Reputation: 11
I had a process on a server. My process uses a shared lib, runing in the linux background. I use CPU profiler in gperftool to examine the functions. The steps is following:
1. in my app,
main ()
{
ProfilerStart("dump.txt");
...code..
ProfilerFlush();
ProfilerStop();
return 0;
}
2. CPUPROFILE_FREQUENCY=1000000 LD_LIBRARY_PATH=/usr/local/lib/libprofiler.so CPUPROFILE=dump.txt ./a.out
3. pprof --text a.out dump.txt
I checked my steps on the other process (not using shared lib), it's ok.
Problem: The dump.txt file is just remain an unchanged file size (8kb or 9kb), can not show the output despite of long time running in 2 or 3 hours (the app receive message from clients). I think that because my app uses the shared lib, some thing wrong here, totally not clear about this.
Can you pls explain me what happened? Any solution?
Thanks a lot,
Upvotes: 1
Views: 2777
Reputation: 94305
Part LD_LIBRARY_PATH=/usr/local/lib/libprofiler.so
is incorrect in your run.
According to documentation http://goog-perftools.sourceforge.net/doc/cpu_profiler.html
To install the CPU profiler into your executable, add -lprofiler to the link-time step for your executable. (It's also probably possible to add in the profiler at run-time using LD_PRELOAD, but this isn't necessarily recommended.)

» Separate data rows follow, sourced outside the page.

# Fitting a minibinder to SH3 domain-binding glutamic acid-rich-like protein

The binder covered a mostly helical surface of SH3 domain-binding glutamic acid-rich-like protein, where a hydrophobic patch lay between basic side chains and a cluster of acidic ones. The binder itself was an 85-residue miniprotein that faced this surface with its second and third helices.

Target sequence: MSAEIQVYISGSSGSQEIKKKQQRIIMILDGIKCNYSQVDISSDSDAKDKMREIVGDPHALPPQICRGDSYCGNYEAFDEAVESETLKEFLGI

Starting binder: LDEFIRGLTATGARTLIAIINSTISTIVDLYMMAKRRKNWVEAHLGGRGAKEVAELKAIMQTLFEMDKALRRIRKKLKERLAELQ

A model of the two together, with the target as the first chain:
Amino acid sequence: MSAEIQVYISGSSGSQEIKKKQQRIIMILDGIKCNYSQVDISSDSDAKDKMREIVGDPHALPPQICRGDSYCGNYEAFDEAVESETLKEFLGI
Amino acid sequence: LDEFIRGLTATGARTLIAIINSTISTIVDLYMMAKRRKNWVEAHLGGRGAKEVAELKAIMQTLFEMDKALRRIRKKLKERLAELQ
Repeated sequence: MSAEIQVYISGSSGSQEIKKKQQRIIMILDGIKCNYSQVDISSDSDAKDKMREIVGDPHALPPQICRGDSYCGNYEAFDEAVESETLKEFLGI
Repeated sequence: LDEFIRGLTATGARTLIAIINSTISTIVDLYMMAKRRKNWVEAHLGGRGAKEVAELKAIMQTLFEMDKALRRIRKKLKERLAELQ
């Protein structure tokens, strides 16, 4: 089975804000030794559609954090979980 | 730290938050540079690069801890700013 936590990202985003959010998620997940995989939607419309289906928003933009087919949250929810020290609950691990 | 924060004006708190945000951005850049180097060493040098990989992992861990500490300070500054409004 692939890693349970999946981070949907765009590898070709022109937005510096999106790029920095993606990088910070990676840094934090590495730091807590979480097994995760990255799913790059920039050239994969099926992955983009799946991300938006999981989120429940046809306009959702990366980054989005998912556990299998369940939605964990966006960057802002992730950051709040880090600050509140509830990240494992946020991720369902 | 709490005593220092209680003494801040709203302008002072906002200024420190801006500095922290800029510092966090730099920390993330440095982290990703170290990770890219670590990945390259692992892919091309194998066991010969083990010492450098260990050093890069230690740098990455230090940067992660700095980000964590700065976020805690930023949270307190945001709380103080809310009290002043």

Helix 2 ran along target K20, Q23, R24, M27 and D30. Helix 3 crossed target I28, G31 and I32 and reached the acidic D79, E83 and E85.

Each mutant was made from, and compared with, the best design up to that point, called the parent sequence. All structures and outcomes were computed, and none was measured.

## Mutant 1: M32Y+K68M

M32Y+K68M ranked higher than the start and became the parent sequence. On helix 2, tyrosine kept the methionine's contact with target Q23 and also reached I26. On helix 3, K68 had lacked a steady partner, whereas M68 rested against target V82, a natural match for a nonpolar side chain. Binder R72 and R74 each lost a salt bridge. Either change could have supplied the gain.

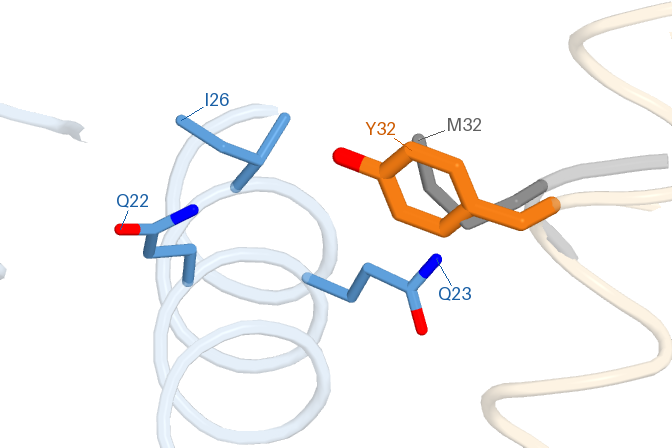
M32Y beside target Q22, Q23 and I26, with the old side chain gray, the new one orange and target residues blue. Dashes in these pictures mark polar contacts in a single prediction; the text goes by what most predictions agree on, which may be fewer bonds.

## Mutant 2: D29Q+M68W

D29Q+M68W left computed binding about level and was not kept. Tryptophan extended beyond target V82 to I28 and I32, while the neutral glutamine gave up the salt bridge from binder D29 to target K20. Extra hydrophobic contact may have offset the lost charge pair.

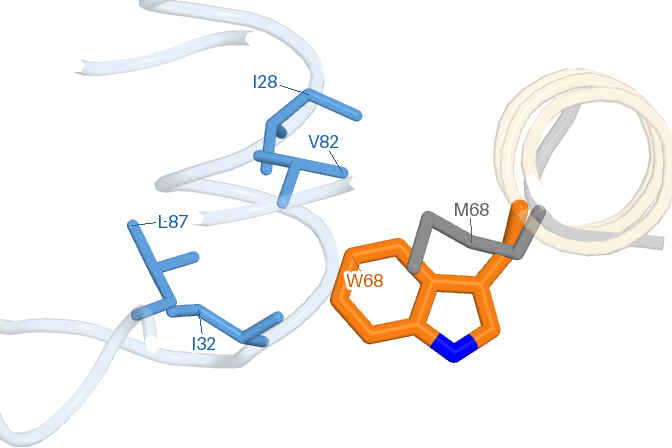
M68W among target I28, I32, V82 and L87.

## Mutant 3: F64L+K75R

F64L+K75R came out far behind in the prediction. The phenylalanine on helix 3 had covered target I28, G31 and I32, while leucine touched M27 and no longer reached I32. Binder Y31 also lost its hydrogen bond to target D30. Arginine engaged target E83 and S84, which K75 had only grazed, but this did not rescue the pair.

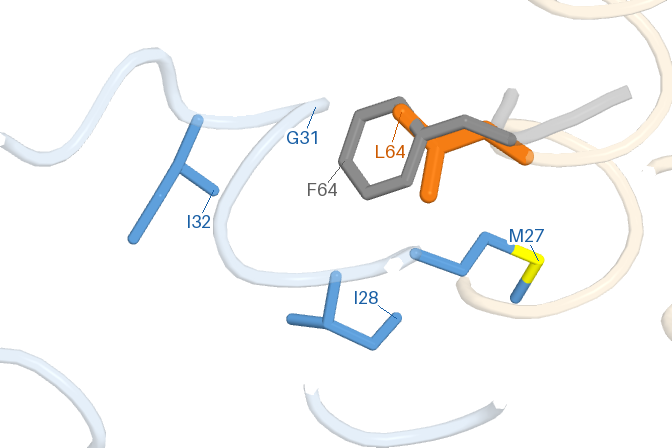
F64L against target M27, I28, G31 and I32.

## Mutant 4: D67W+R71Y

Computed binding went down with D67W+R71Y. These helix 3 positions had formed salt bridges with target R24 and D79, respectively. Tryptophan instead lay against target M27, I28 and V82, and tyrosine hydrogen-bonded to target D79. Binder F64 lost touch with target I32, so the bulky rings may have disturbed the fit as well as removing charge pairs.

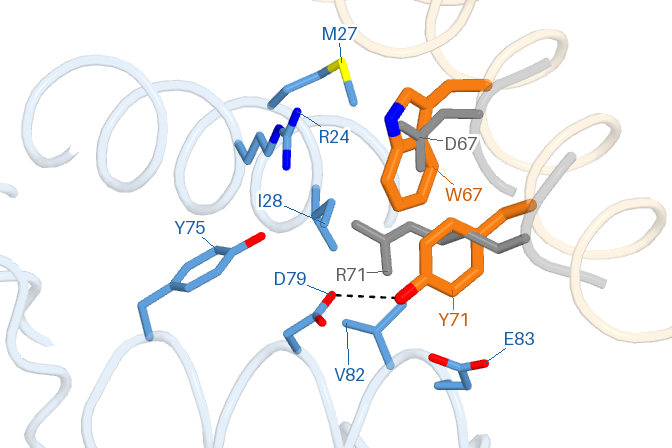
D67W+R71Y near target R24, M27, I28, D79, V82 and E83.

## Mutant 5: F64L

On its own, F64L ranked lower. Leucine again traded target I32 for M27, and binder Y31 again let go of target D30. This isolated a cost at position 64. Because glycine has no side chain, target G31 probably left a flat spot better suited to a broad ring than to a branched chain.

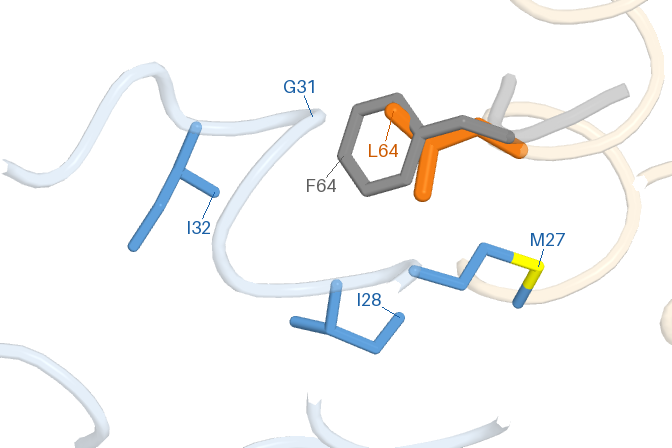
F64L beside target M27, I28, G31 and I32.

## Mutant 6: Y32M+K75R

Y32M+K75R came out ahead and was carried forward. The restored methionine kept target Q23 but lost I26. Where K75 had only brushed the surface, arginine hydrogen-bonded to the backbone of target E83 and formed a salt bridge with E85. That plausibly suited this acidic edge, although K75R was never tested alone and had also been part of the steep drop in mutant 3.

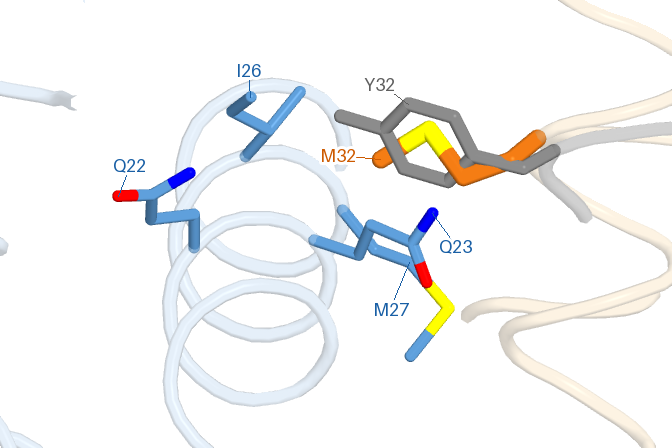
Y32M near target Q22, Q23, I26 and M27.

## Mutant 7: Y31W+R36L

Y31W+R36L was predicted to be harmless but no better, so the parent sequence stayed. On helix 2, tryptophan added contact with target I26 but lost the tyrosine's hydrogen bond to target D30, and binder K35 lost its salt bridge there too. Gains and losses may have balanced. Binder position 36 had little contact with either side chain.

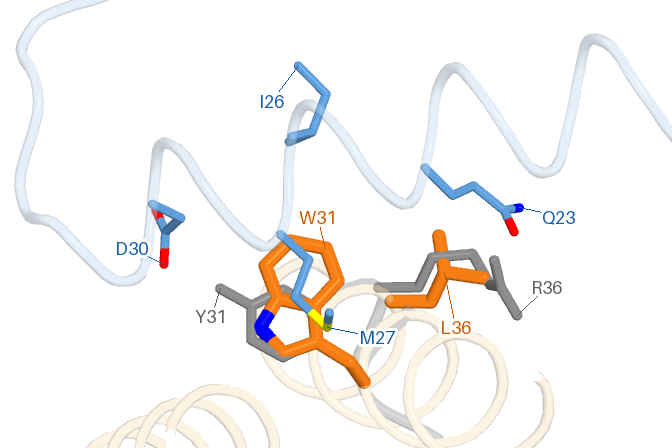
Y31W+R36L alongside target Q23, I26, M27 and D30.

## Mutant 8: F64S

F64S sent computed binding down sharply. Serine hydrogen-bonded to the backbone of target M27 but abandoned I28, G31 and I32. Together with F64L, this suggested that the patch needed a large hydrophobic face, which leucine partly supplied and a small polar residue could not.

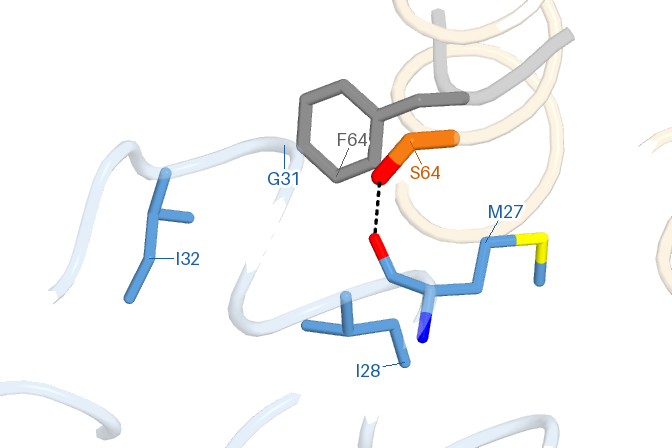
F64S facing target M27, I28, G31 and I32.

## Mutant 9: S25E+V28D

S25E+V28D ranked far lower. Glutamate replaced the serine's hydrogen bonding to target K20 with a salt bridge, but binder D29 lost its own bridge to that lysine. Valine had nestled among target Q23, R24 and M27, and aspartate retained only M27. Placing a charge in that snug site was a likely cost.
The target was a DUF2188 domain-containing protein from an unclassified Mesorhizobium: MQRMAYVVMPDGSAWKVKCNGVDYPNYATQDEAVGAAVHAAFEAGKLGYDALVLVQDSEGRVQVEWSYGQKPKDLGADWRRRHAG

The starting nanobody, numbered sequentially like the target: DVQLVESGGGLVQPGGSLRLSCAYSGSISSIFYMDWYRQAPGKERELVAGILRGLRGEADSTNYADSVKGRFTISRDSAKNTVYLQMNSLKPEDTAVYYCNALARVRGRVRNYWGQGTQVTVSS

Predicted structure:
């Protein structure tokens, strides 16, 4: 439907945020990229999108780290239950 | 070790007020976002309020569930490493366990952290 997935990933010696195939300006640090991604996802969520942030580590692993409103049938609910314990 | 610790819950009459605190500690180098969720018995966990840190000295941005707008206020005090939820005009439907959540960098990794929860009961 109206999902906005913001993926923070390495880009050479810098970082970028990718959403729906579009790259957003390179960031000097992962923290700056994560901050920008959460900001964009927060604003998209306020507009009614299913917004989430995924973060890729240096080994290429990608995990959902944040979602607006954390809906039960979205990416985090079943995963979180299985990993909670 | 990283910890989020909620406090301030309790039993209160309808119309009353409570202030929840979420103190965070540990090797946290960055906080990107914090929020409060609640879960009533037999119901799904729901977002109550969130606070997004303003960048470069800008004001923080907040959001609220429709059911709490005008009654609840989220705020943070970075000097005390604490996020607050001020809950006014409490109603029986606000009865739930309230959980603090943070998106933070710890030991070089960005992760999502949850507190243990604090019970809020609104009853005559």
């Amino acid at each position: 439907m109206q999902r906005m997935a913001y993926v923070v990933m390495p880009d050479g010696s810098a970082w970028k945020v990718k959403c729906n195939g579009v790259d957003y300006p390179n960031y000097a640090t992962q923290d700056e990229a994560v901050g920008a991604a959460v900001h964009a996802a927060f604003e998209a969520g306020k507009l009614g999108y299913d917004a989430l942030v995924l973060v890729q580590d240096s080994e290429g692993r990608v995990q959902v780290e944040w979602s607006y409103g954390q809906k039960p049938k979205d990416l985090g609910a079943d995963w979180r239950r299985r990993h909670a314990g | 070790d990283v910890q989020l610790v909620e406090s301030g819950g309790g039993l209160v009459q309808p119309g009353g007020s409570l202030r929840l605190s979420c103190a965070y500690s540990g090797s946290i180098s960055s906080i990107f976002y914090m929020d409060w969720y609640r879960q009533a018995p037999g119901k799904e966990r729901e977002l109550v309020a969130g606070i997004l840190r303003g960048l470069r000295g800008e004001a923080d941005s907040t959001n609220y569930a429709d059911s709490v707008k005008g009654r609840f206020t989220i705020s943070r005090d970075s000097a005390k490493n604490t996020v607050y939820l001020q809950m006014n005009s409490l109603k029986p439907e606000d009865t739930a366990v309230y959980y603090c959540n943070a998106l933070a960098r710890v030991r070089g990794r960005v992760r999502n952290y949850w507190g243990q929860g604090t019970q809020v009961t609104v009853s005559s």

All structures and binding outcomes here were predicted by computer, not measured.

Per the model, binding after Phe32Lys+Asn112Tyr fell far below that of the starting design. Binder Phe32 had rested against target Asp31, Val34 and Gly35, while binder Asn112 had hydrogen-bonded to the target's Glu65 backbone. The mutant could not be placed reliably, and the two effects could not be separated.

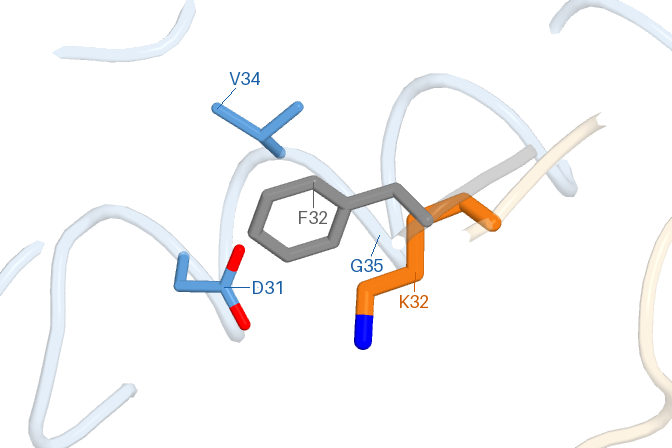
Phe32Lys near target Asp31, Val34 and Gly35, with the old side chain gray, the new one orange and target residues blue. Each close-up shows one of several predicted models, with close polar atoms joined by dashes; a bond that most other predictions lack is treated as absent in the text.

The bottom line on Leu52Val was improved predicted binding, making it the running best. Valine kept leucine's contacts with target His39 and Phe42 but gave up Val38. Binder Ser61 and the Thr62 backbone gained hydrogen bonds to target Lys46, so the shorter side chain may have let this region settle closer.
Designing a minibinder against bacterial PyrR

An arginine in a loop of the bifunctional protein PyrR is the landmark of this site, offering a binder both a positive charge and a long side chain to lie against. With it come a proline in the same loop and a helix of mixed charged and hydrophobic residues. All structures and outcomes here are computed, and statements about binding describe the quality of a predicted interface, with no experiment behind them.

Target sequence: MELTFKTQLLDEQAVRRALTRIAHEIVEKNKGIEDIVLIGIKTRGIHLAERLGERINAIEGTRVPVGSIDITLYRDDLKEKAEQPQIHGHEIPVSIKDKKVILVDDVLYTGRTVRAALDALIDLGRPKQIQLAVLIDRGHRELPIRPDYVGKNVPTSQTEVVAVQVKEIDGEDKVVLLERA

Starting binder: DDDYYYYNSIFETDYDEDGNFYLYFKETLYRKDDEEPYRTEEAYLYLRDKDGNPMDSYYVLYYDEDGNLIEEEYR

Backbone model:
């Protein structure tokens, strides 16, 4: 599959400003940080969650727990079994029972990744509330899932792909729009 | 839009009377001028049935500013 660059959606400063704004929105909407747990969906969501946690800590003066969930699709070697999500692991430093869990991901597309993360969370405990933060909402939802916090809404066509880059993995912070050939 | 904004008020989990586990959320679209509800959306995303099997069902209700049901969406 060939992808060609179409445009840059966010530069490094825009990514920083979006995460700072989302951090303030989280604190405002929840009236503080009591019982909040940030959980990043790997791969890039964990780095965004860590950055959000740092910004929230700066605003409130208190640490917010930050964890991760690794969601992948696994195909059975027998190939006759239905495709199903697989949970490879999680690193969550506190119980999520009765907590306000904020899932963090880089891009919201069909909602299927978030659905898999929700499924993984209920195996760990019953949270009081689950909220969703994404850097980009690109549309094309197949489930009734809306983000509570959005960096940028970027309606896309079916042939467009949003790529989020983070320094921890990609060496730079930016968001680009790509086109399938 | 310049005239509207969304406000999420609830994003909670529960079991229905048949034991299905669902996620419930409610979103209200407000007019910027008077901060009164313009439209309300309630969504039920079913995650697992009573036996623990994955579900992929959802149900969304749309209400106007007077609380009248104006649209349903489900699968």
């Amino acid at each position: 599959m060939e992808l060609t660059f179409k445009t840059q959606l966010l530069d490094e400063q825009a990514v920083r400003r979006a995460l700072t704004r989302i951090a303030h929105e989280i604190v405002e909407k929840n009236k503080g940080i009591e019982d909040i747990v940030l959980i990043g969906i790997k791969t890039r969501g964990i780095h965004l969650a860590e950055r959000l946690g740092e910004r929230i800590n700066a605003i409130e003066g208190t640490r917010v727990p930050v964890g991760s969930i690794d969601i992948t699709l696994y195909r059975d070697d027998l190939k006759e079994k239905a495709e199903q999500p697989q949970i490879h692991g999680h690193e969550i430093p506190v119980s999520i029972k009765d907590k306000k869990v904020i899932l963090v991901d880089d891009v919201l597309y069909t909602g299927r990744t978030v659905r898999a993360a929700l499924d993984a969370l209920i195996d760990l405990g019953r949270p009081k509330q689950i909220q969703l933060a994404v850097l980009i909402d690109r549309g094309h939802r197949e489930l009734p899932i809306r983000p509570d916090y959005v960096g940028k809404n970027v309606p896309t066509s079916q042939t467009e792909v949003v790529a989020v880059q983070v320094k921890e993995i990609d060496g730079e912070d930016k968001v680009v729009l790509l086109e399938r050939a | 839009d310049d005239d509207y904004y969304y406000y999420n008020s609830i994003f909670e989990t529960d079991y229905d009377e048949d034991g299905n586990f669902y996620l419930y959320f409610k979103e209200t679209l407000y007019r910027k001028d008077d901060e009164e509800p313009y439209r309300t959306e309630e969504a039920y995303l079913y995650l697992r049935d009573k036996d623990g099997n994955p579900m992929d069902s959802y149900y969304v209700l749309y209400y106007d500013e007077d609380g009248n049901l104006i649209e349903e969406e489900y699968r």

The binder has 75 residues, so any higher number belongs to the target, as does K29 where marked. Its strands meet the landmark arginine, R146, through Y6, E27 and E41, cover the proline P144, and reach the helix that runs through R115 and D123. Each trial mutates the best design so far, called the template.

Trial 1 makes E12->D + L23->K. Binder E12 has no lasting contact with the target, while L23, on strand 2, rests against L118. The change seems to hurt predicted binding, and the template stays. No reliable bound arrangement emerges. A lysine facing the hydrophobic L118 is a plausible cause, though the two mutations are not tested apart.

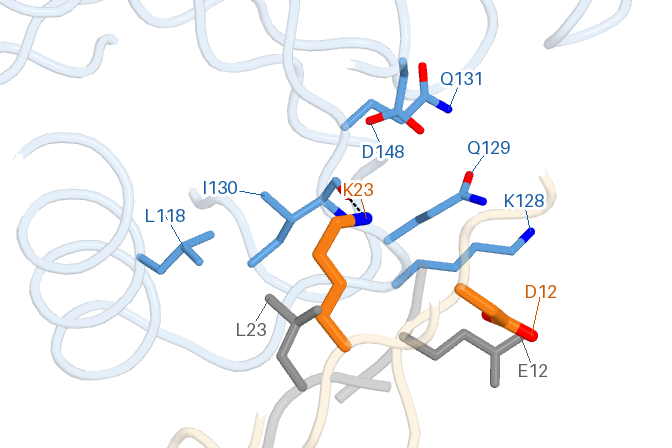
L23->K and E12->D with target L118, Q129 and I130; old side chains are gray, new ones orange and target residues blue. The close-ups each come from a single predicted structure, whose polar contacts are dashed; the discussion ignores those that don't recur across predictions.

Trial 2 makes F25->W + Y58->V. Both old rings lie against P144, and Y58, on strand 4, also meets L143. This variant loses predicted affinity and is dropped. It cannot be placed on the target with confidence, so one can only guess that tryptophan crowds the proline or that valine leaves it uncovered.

you can either add libprofiler to linking step as -lprofiler
of your application like
gcc -c myapp.c -o myapp.o
gcc myapp.o mystaticlib.a -Lmypath -lmydynamiclib -lprofiler -o myapp
or add it at with environment variable LD_PRELOAD
(not LD_LIBARY_PATH
as you did):
LD_PRELOAD=/usr/lib/libprofiler.so ./myapp
When cpu profiler of gperftools is correctly used, it will print information about event count and output file size when application terminates.